◆ Data
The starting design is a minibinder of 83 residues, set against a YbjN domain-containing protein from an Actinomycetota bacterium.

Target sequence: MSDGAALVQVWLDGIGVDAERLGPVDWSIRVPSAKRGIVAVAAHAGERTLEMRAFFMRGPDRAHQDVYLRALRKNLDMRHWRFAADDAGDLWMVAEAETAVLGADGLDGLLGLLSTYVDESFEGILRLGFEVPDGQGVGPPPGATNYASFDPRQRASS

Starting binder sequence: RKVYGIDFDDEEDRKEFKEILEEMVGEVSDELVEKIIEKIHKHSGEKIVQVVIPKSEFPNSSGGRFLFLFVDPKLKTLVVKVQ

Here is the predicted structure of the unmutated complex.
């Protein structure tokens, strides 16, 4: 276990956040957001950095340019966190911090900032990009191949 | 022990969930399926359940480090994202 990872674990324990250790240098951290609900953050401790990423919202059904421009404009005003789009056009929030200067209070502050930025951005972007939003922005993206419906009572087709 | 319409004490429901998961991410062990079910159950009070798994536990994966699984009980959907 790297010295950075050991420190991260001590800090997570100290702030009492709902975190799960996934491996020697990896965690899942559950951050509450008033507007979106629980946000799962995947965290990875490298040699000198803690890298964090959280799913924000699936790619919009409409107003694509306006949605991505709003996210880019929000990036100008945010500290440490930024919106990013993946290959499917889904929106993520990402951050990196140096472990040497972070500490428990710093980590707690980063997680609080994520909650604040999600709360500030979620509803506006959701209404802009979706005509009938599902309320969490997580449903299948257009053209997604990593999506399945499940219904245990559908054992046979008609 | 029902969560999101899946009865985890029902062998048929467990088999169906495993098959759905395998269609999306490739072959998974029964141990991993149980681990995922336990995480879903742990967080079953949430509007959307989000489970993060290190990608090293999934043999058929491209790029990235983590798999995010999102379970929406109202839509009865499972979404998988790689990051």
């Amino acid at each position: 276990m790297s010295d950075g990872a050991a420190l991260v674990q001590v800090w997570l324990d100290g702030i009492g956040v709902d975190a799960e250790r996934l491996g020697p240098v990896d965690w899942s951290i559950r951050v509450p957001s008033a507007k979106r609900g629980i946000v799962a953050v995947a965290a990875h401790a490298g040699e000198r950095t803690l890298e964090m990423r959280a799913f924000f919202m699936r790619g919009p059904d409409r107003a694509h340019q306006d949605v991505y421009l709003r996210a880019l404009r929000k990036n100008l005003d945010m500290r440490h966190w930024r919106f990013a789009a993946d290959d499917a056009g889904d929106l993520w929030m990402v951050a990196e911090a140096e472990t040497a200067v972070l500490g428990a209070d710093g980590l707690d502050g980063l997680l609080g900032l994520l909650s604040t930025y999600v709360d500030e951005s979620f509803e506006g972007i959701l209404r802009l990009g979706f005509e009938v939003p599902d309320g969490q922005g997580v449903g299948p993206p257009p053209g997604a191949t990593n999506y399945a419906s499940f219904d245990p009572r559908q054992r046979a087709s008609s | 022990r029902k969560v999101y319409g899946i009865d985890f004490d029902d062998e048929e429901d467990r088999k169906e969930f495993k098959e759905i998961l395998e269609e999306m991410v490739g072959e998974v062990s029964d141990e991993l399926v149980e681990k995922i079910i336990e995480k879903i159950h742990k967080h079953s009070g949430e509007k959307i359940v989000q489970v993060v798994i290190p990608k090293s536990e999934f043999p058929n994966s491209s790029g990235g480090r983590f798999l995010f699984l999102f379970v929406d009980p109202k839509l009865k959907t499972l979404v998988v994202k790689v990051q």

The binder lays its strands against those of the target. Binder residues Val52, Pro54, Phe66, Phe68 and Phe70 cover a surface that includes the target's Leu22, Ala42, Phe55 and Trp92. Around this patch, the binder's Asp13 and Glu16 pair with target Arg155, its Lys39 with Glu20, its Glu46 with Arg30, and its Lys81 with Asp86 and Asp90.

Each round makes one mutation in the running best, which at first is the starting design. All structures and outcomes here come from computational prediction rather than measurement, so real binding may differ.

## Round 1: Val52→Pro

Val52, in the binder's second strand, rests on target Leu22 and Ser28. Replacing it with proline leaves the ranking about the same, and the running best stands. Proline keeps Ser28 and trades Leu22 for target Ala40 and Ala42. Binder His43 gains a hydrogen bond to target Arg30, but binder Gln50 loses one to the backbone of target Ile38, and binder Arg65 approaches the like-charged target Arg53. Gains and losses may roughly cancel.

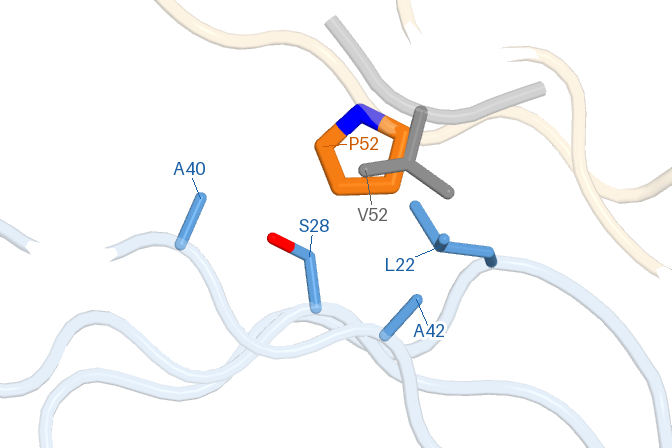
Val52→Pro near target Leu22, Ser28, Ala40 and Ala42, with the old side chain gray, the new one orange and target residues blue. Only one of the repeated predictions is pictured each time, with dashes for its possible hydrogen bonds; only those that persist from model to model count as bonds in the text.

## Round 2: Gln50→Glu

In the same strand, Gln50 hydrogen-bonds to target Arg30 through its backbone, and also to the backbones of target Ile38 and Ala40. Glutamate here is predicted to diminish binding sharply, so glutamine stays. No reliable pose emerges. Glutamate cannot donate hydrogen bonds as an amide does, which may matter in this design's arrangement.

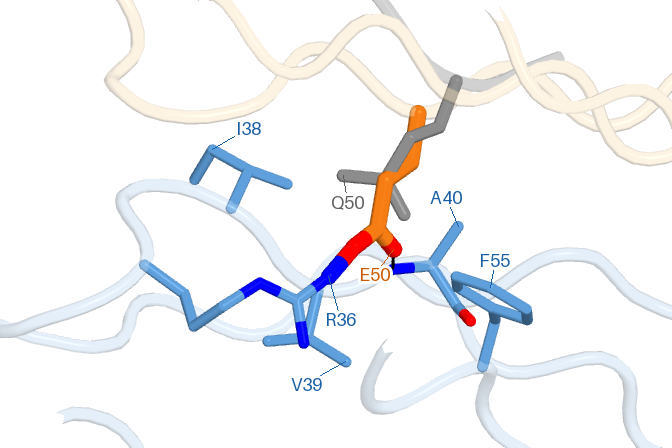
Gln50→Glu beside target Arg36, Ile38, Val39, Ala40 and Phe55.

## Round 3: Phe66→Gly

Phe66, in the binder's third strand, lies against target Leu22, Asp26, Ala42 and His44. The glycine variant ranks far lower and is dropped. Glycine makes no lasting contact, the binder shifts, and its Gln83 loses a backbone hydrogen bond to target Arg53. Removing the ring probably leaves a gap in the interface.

---

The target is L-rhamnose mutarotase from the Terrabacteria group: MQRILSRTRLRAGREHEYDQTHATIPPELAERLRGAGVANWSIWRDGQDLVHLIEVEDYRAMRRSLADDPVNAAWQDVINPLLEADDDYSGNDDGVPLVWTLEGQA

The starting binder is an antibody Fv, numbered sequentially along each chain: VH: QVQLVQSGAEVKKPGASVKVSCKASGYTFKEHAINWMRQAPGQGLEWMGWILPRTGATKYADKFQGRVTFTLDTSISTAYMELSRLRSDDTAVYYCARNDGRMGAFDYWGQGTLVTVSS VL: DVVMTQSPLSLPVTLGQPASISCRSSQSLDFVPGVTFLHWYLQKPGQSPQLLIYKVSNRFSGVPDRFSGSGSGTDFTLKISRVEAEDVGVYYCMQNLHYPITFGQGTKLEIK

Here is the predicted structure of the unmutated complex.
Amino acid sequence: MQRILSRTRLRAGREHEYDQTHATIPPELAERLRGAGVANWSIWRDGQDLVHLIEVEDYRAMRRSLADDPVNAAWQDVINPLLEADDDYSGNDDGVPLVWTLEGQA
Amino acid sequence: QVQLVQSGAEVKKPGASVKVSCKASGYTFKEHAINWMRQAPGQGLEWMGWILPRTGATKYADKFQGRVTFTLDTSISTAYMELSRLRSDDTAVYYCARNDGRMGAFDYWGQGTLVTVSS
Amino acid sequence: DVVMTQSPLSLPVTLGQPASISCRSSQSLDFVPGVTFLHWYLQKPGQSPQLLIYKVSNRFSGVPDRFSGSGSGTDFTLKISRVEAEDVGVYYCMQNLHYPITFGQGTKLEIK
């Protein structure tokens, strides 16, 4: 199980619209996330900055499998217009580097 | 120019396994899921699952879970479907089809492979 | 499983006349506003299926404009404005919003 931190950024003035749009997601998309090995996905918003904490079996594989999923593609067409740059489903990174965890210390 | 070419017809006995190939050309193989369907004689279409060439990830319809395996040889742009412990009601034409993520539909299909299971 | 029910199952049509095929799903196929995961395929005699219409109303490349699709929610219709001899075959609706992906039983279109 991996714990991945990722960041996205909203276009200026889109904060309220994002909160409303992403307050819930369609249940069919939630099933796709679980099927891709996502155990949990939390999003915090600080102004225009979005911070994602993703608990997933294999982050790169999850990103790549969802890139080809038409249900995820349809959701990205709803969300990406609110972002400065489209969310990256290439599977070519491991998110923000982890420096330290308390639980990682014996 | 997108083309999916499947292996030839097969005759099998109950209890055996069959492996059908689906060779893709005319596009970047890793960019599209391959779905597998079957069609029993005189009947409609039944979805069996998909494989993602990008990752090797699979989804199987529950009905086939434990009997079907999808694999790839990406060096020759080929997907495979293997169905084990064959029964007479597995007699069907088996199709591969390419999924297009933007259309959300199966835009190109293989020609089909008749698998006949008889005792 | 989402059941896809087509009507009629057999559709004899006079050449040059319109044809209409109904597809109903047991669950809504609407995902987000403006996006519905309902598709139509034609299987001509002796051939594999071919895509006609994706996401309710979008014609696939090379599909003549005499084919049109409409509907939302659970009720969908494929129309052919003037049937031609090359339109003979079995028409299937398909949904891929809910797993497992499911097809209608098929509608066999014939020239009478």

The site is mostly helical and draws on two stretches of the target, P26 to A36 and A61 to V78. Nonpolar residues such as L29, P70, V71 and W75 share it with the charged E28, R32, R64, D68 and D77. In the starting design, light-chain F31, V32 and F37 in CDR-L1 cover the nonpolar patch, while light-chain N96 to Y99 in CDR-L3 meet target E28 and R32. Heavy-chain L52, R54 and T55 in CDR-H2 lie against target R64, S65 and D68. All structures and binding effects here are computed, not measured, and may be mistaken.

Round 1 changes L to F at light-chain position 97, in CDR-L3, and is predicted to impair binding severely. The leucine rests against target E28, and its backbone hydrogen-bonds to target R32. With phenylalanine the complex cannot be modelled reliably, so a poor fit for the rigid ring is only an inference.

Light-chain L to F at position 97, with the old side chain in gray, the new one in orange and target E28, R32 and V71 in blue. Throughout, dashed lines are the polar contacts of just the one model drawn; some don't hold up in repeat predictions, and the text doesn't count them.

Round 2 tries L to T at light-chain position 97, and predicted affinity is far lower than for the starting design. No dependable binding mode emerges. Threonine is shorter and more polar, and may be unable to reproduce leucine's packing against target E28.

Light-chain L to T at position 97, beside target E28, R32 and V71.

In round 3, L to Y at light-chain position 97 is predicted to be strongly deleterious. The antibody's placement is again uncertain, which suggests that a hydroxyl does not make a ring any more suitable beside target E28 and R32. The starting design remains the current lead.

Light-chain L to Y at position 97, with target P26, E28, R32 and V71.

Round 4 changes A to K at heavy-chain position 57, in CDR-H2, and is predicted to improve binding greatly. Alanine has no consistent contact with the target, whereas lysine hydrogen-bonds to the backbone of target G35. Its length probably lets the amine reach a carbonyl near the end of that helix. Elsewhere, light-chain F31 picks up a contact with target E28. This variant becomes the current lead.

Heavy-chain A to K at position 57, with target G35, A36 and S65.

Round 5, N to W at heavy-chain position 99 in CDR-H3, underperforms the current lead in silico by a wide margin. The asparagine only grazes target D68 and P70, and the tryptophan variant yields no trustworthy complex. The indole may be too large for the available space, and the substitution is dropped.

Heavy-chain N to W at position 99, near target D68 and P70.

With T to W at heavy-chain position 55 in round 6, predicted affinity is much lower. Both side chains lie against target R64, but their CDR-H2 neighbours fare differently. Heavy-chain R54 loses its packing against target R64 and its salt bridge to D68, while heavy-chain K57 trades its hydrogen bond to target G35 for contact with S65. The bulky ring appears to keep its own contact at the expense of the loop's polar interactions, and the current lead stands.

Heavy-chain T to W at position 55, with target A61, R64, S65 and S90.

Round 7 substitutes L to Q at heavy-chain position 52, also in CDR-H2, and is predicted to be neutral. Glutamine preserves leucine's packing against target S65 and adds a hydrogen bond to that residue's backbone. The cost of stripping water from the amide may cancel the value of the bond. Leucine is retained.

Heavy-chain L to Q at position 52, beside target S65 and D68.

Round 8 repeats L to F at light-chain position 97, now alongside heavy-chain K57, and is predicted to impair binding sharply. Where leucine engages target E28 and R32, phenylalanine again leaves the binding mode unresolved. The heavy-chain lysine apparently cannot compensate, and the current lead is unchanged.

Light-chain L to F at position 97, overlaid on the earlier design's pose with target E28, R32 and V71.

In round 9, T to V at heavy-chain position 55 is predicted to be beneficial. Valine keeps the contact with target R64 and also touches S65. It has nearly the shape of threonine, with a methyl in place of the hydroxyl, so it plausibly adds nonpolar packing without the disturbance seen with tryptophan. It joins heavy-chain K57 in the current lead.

◆ Task brief
Which lines of the records above hold the word "MQRILSRTRLRAGREHEYDQTHATIPPELAERLRGAGVANWSIWRDGQDLVHLIEVEDYRAMRRSLADDPVNAAWQDVINPLLEADDDYSGNDDGVPLVWTLEGQA"? Copy each one out.

◆ Answer space
The target is L-rhamnose mutarotase from the Terrabacteria group: MQRILSRTRLRAGREHEYDQTHATIPPELAERLRGAGVANWSIWRDGQDLVHLIEVEDYRAMRRSLADDPVNAAWQDVINPLLEADDDYSGNDDGVPLVWTLEGQA
Amino acid sequence: MQRILSRTRLRAGREHEYDQTHATIPPELAERLRGAGVANWSIWRDGQDLVHLIEVEDYRAMRRSLADDPVNAAWQDVINPLLEADDDYSGNDDGVPLVWTLEGQA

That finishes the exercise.